-- Problem requirements --
Could you retype exactly the lines below between the one holding "Biochemist: And histidine" and the one holding "Biochemist: What about", inclusive, leaving out any pictures?

--------------------------------------------------

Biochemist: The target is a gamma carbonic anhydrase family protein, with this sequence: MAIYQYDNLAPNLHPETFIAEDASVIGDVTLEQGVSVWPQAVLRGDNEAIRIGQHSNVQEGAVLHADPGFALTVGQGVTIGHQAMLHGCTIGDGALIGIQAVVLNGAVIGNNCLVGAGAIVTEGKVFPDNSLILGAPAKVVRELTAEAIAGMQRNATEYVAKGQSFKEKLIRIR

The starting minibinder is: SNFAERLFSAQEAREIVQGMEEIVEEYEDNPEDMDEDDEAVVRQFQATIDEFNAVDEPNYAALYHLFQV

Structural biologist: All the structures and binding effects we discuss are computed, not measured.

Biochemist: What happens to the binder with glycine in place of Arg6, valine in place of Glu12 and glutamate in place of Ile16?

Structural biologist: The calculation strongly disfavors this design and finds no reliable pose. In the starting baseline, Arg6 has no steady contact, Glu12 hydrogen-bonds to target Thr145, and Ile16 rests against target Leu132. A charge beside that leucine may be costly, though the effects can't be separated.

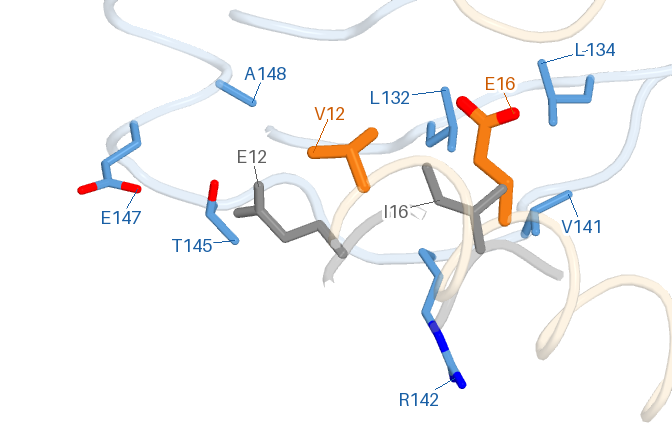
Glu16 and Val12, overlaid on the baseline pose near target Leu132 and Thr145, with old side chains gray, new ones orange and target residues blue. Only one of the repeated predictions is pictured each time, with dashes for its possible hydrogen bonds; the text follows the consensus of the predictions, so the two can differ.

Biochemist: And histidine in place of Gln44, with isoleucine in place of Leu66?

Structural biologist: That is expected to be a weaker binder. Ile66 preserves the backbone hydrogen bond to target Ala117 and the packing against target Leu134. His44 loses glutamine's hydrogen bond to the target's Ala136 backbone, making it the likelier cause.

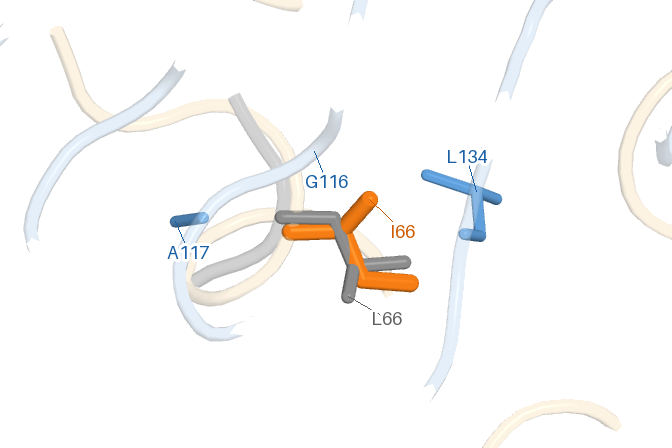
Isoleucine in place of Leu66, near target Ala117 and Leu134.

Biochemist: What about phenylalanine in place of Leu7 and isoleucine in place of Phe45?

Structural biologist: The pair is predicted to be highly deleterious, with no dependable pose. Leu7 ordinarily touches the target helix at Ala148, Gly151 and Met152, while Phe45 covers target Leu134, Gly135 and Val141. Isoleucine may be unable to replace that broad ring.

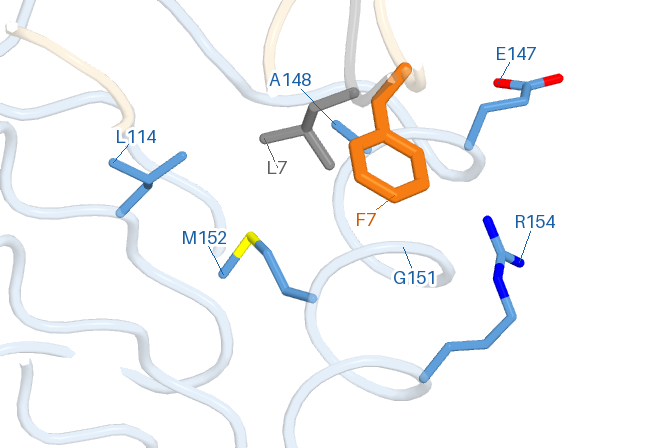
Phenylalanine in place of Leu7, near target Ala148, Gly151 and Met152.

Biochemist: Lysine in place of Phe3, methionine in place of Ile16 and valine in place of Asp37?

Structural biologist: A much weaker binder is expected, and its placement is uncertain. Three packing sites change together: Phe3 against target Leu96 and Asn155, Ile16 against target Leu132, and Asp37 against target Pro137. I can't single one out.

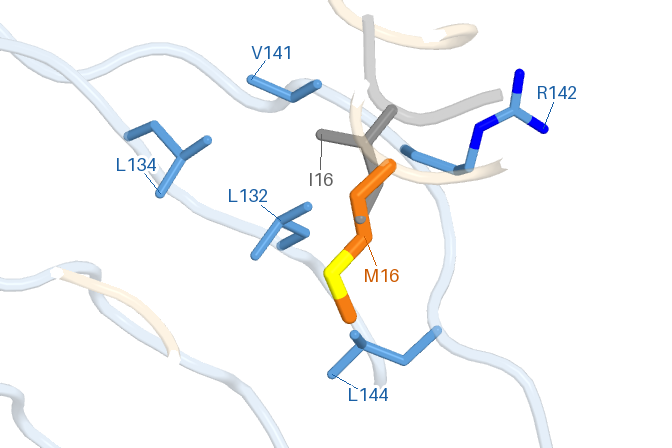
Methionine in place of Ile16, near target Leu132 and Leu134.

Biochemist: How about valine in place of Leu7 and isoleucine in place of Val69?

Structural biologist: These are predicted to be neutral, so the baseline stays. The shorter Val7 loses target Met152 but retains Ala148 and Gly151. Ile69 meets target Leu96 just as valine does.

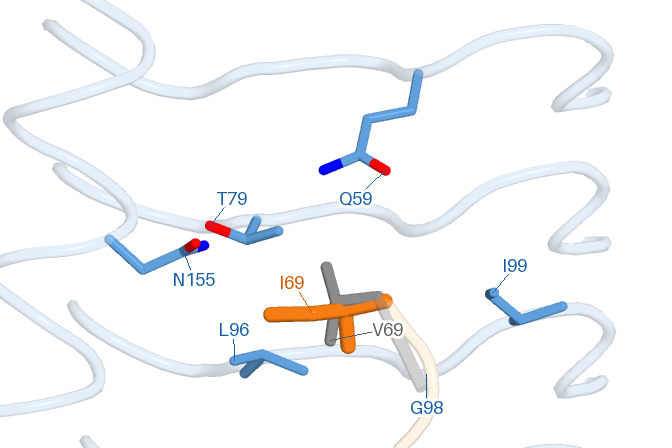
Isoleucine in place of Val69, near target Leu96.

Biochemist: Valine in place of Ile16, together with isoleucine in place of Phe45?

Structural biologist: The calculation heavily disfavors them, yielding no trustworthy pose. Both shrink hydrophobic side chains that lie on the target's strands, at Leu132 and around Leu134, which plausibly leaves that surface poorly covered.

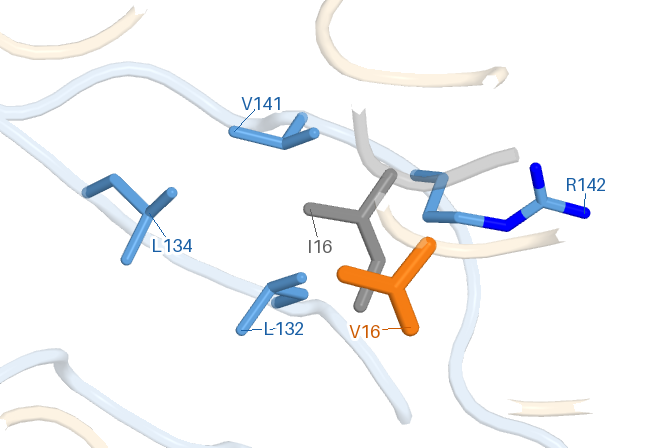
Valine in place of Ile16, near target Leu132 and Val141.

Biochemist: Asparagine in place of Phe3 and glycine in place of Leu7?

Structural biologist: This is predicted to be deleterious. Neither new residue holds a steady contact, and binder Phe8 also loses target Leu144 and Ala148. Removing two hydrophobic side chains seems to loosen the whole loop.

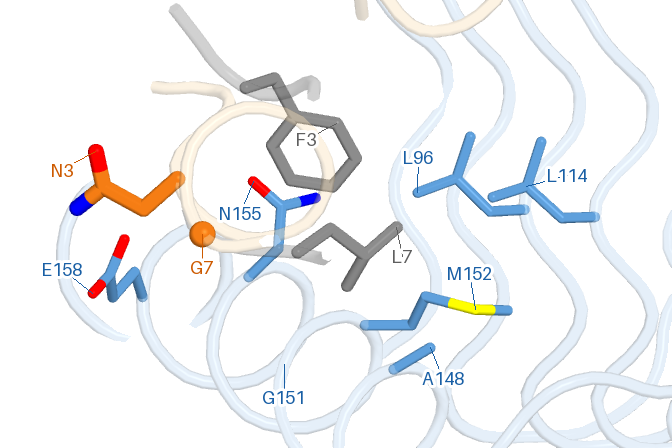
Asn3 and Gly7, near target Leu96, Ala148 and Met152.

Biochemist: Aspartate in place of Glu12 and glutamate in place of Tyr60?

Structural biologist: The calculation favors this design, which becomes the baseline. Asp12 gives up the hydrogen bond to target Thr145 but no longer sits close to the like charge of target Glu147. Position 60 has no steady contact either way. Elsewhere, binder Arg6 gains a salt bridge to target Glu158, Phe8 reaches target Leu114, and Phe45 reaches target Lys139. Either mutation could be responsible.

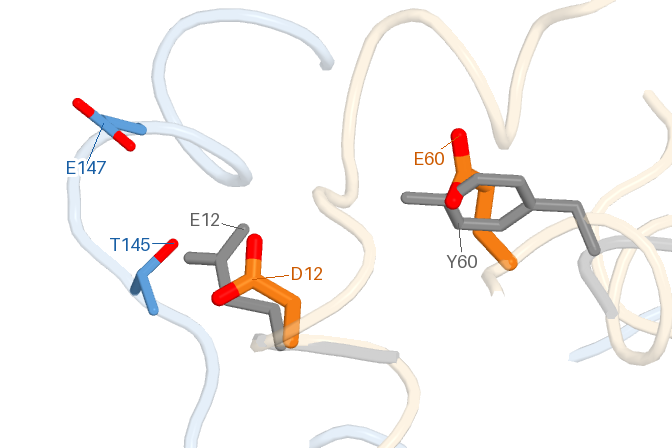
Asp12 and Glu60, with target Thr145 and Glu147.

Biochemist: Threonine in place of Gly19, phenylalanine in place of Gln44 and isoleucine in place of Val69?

--------------------------------------------------

-- Answer to the exercise --
Biochemist: And histidine in place of Gln44, with isoleucine in place of Leu66?

Structural biologist: That is expected to be a weaker binder. Ile66 preserves the backbone hydrogen bond to target Ala117 and the packing against target Leu134. His44 loses glutamine's hydrogen bond to the target's Ala136 backbone, making it the likelier cause.

Isoleucine in place of Leu66, near target Ala117 and Leu134.

Biochemist: What about phenylalanine in place of Leu7 and isoleucine in place of Phe45?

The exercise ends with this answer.